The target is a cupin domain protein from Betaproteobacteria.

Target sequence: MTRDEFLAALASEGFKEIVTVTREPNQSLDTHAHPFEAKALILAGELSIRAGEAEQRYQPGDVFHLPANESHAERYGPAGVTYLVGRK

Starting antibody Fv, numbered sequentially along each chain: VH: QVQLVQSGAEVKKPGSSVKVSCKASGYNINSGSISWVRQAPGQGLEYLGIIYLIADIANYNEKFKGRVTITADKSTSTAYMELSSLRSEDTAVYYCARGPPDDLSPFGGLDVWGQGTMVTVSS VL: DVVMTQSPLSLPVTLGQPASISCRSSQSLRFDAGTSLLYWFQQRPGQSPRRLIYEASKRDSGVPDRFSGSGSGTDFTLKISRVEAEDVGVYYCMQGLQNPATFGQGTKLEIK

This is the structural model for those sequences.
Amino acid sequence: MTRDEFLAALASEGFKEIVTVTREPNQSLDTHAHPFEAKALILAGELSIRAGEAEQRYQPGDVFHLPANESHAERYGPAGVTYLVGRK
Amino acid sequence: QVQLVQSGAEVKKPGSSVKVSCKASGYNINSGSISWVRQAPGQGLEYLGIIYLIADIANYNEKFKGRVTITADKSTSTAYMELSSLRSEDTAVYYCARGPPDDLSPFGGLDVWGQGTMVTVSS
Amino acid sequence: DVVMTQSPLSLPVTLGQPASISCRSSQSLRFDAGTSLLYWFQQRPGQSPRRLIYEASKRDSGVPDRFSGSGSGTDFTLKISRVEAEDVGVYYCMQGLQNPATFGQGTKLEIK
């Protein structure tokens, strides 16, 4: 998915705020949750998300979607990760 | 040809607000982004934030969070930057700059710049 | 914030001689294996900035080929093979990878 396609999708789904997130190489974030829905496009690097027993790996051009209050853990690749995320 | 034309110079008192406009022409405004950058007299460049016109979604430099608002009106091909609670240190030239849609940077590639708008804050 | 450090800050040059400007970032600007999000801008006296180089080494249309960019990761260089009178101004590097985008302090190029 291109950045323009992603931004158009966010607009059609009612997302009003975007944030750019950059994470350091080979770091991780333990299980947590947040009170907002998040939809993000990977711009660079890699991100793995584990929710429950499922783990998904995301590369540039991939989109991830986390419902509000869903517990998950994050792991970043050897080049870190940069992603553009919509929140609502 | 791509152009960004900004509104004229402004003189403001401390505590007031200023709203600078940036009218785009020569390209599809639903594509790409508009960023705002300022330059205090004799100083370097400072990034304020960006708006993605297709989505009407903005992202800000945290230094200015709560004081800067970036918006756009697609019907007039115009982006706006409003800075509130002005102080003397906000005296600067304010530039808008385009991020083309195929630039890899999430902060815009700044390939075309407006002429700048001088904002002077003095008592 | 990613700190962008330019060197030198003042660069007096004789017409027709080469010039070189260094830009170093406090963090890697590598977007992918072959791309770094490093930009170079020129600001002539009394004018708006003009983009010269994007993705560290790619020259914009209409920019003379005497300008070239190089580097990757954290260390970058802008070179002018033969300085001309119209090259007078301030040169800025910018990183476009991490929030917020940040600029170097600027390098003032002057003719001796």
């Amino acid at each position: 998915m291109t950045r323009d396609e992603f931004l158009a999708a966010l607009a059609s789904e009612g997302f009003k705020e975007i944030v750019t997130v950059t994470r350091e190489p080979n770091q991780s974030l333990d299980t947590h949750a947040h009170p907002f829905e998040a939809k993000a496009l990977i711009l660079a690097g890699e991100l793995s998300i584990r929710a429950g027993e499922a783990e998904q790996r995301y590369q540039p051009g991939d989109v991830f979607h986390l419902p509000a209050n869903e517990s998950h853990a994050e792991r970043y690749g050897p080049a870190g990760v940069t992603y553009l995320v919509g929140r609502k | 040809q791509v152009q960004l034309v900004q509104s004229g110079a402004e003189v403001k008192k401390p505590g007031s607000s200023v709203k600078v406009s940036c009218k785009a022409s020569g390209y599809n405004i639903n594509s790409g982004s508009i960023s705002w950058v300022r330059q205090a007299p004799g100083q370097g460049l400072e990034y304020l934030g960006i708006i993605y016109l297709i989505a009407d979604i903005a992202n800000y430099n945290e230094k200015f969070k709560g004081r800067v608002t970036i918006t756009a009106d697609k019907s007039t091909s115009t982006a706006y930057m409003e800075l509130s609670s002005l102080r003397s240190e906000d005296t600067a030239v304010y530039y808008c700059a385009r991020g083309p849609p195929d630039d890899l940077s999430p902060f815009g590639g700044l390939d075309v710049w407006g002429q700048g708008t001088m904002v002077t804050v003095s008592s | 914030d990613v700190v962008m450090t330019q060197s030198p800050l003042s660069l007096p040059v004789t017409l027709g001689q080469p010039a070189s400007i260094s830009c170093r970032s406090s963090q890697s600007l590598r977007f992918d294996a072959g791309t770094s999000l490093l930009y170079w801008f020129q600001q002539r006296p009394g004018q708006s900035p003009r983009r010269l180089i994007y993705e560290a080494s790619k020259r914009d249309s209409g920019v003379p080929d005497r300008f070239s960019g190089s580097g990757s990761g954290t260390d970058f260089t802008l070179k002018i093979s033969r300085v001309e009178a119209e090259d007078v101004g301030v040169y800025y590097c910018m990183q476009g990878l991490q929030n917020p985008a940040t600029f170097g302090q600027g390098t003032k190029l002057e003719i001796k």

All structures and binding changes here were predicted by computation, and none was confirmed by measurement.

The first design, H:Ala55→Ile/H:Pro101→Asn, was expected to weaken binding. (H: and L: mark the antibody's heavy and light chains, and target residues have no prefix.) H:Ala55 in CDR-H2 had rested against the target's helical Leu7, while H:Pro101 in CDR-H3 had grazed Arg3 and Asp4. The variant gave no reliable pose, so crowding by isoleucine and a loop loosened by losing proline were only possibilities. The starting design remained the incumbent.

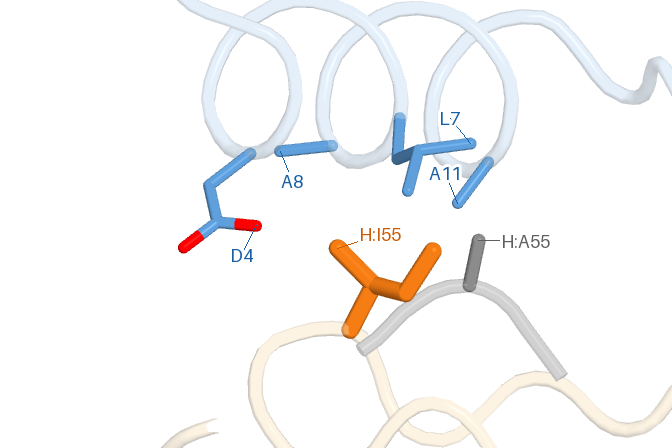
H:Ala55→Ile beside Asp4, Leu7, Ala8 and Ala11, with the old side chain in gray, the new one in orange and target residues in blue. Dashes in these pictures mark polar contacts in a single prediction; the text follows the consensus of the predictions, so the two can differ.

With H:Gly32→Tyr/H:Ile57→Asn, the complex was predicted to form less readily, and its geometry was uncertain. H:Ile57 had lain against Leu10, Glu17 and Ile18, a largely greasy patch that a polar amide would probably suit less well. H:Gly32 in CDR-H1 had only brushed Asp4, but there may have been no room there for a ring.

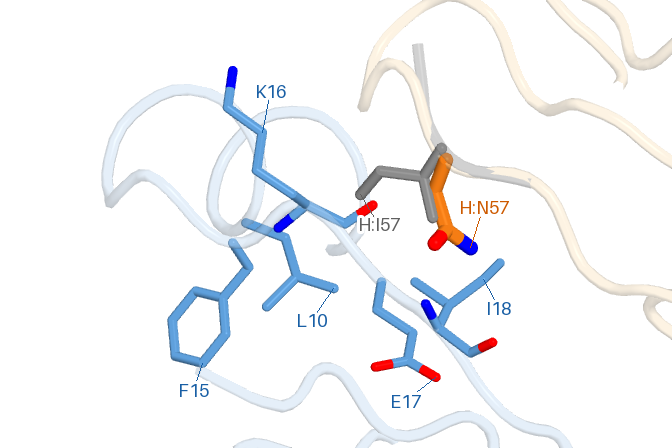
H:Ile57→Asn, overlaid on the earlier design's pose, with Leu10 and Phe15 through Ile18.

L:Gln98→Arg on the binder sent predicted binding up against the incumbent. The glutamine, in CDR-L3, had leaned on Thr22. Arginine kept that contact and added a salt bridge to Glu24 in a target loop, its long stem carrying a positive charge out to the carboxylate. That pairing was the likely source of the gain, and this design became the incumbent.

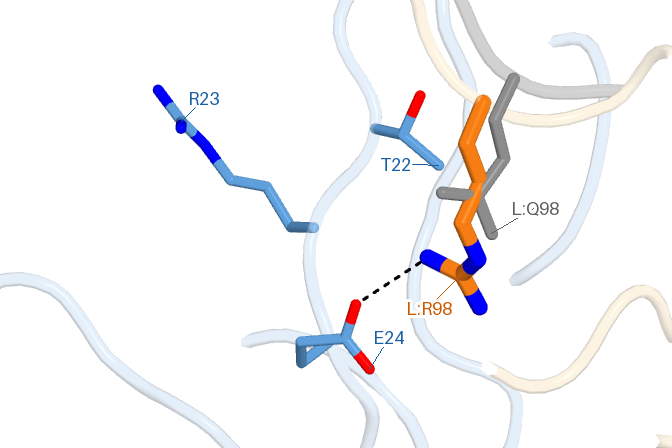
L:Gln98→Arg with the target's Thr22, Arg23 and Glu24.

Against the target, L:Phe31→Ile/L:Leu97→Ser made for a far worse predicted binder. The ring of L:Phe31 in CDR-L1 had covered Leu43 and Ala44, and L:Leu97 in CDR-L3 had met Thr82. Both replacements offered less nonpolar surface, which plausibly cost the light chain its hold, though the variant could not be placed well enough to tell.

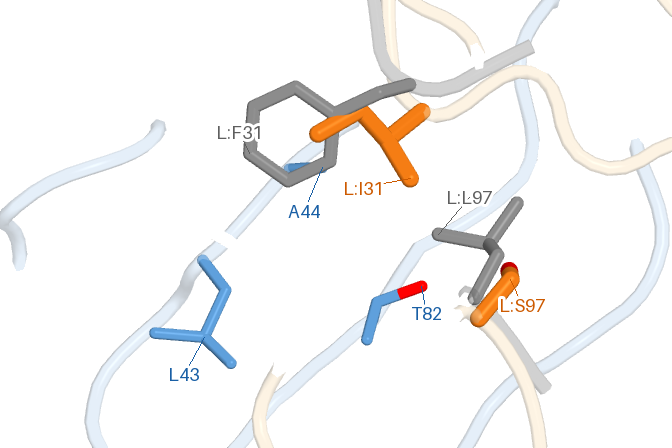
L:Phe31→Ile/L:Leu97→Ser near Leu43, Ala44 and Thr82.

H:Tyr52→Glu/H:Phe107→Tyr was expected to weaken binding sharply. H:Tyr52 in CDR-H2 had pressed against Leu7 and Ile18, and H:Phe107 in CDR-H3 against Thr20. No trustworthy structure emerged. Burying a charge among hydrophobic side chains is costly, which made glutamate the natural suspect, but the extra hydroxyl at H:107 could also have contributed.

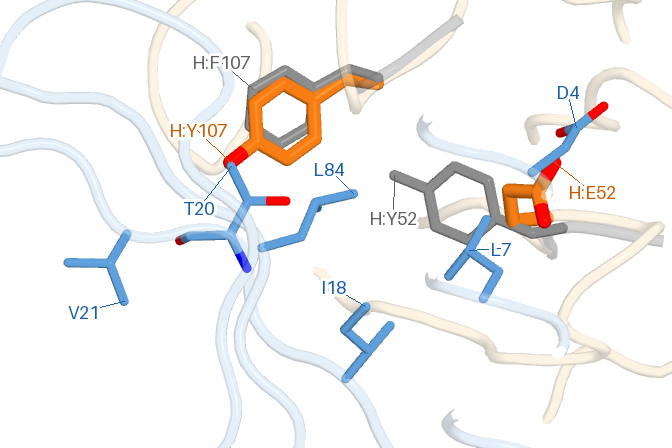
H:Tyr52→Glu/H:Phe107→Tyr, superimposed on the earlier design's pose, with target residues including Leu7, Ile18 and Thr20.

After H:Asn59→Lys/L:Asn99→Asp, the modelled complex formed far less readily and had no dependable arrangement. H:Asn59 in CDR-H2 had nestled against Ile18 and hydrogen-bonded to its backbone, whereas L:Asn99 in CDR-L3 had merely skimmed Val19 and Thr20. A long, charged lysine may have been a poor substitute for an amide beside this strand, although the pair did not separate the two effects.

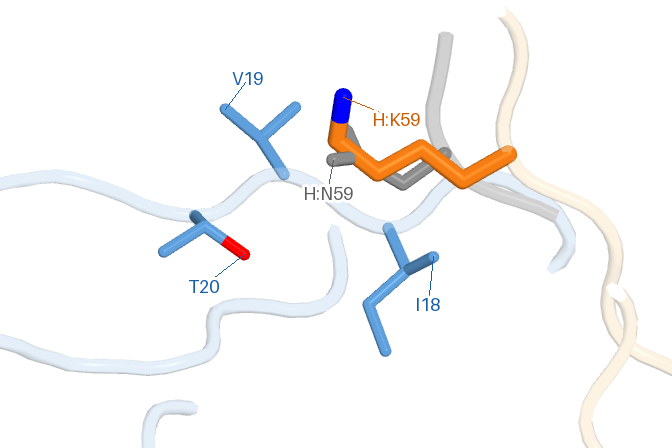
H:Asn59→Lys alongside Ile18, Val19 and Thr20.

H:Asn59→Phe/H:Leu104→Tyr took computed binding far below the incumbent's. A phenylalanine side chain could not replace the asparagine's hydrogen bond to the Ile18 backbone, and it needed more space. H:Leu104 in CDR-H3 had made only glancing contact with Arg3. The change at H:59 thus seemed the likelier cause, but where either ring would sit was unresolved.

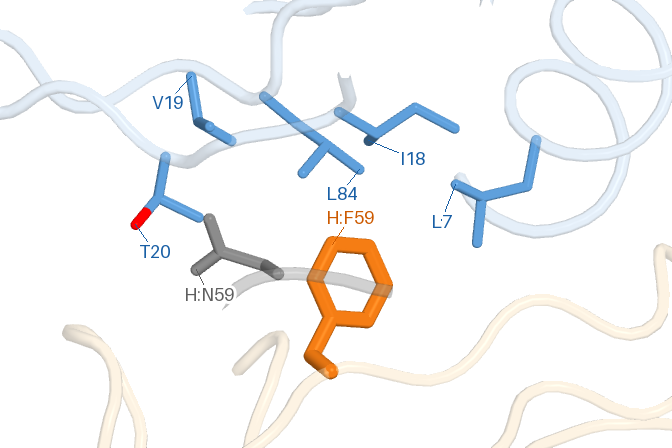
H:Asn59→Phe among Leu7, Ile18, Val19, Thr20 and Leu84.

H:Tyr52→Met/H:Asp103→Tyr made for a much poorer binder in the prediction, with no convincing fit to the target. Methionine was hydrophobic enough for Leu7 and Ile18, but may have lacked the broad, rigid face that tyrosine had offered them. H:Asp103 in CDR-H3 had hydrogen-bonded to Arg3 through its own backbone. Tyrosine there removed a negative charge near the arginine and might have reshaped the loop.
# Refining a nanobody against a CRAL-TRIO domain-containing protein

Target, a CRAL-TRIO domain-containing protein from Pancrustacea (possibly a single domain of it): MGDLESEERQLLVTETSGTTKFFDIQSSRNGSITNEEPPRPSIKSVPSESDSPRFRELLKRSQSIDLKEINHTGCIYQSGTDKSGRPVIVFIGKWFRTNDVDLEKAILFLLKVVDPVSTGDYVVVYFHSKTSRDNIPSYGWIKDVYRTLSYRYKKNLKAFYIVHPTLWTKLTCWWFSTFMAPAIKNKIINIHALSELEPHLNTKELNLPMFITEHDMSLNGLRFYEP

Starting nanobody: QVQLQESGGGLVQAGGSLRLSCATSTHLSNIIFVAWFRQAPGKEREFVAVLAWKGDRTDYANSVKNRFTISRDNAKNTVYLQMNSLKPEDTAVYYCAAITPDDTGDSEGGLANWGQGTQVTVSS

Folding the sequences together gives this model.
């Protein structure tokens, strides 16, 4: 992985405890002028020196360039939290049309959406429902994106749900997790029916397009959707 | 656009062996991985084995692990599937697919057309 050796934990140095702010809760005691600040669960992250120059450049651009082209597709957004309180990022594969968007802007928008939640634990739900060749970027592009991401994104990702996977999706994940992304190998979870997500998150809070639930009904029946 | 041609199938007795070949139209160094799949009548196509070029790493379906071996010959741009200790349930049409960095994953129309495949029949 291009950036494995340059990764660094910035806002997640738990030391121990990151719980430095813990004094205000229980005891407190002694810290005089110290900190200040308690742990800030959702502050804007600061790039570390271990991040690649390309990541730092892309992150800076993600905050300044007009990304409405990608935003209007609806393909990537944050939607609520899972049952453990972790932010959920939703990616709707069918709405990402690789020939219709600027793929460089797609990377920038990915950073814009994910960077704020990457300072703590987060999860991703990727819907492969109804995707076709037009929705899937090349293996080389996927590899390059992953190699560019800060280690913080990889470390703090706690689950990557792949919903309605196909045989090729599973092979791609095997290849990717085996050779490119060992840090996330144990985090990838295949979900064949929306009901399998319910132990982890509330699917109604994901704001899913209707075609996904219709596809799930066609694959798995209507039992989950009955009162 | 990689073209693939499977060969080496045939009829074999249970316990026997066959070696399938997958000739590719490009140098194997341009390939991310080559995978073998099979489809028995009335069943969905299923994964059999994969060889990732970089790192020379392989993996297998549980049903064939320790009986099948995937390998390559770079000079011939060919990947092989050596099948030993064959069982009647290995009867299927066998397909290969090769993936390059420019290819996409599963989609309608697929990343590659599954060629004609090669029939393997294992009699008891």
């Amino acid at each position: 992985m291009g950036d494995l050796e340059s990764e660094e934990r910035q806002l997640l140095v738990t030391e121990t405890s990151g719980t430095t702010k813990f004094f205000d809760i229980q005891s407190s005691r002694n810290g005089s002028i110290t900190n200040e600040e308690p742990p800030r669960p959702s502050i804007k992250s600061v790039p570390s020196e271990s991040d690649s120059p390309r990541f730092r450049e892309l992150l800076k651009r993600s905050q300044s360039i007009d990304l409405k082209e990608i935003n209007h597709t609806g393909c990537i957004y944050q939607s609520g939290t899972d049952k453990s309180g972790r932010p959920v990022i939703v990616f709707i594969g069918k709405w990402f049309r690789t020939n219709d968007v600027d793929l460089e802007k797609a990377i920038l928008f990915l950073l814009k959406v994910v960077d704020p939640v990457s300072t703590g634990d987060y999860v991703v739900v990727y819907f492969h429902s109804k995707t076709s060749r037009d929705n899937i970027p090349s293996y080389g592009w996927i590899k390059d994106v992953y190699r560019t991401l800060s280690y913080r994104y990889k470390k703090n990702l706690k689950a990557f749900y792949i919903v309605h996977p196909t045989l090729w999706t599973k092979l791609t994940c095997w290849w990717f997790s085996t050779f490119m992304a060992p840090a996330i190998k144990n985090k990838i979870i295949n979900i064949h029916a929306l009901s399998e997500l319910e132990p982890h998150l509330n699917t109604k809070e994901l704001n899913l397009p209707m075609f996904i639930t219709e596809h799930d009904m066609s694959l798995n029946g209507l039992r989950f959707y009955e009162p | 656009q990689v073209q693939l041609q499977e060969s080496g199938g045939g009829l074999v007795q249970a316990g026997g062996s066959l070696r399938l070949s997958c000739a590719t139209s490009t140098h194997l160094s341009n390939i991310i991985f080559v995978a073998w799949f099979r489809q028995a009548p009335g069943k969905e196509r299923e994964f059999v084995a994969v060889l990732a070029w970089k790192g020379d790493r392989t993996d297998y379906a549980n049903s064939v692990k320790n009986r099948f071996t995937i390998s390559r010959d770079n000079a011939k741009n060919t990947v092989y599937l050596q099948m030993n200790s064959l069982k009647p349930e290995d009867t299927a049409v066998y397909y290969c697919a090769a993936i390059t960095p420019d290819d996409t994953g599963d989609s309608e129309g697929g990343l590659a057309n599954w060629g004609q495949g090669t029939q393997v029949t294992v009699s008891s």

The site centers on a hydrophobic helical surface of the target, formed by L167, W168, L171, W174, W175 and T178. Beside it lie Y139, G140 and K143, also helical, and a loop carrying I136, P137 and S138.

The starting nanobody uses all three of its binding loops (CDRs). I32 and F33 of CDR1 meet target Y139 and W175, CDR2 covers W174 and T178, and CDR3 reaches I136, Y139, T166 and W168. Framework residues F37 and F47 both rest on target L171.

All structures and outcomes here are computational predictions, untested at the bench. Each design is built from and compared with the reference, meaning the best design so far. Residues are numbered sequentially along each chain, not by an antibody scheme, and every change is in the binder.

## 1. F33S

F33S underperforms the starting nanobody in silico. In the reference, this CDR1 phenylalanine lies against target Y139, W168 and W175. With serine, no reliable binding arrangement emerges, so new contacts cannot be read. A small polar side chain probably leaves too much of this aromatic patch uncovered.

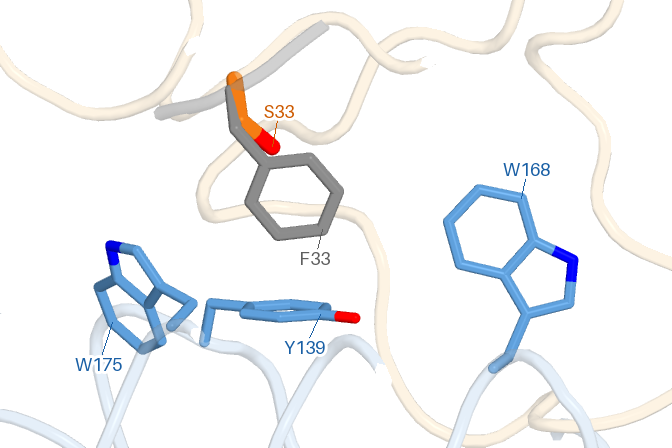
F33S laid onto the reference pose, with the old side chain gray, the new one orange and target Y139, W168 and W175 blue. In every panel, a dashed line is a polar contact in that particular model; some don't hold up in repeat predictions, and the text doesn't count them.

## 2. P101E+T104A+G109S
--------------------
▶ The task: Wherever the string "been" occurs in the entries, copy that whole line.

▶ Output of the exercise:
With H:Gly32→Tyr/H:Ile57→Asn, the complex was predicted to form less readily, and its geometry was uncertain. H:Ile57 had lain against Leu10, Glu17 and Ile18, a largely greasy patch that a polar amide would probably suit less well. H:Gly32 in CDR-H1 had only brushed Asp4, but there may have been no room there for a ring.
After H:Asn59→Lys/L:Asn99→Asp, the modelled complex formed far less readily and had no dependable arrangement. H:Asn59 in CDR-H2 had nestled against Ile18 and hydrogen-bonded to its backbone, whereas L:Asn99 in CDR-L3 had merely skimmed Val19 and Thr20. A long, charged lysine may have been a poor substitute for an amide beside this strand, although the pair did not separate the two effects.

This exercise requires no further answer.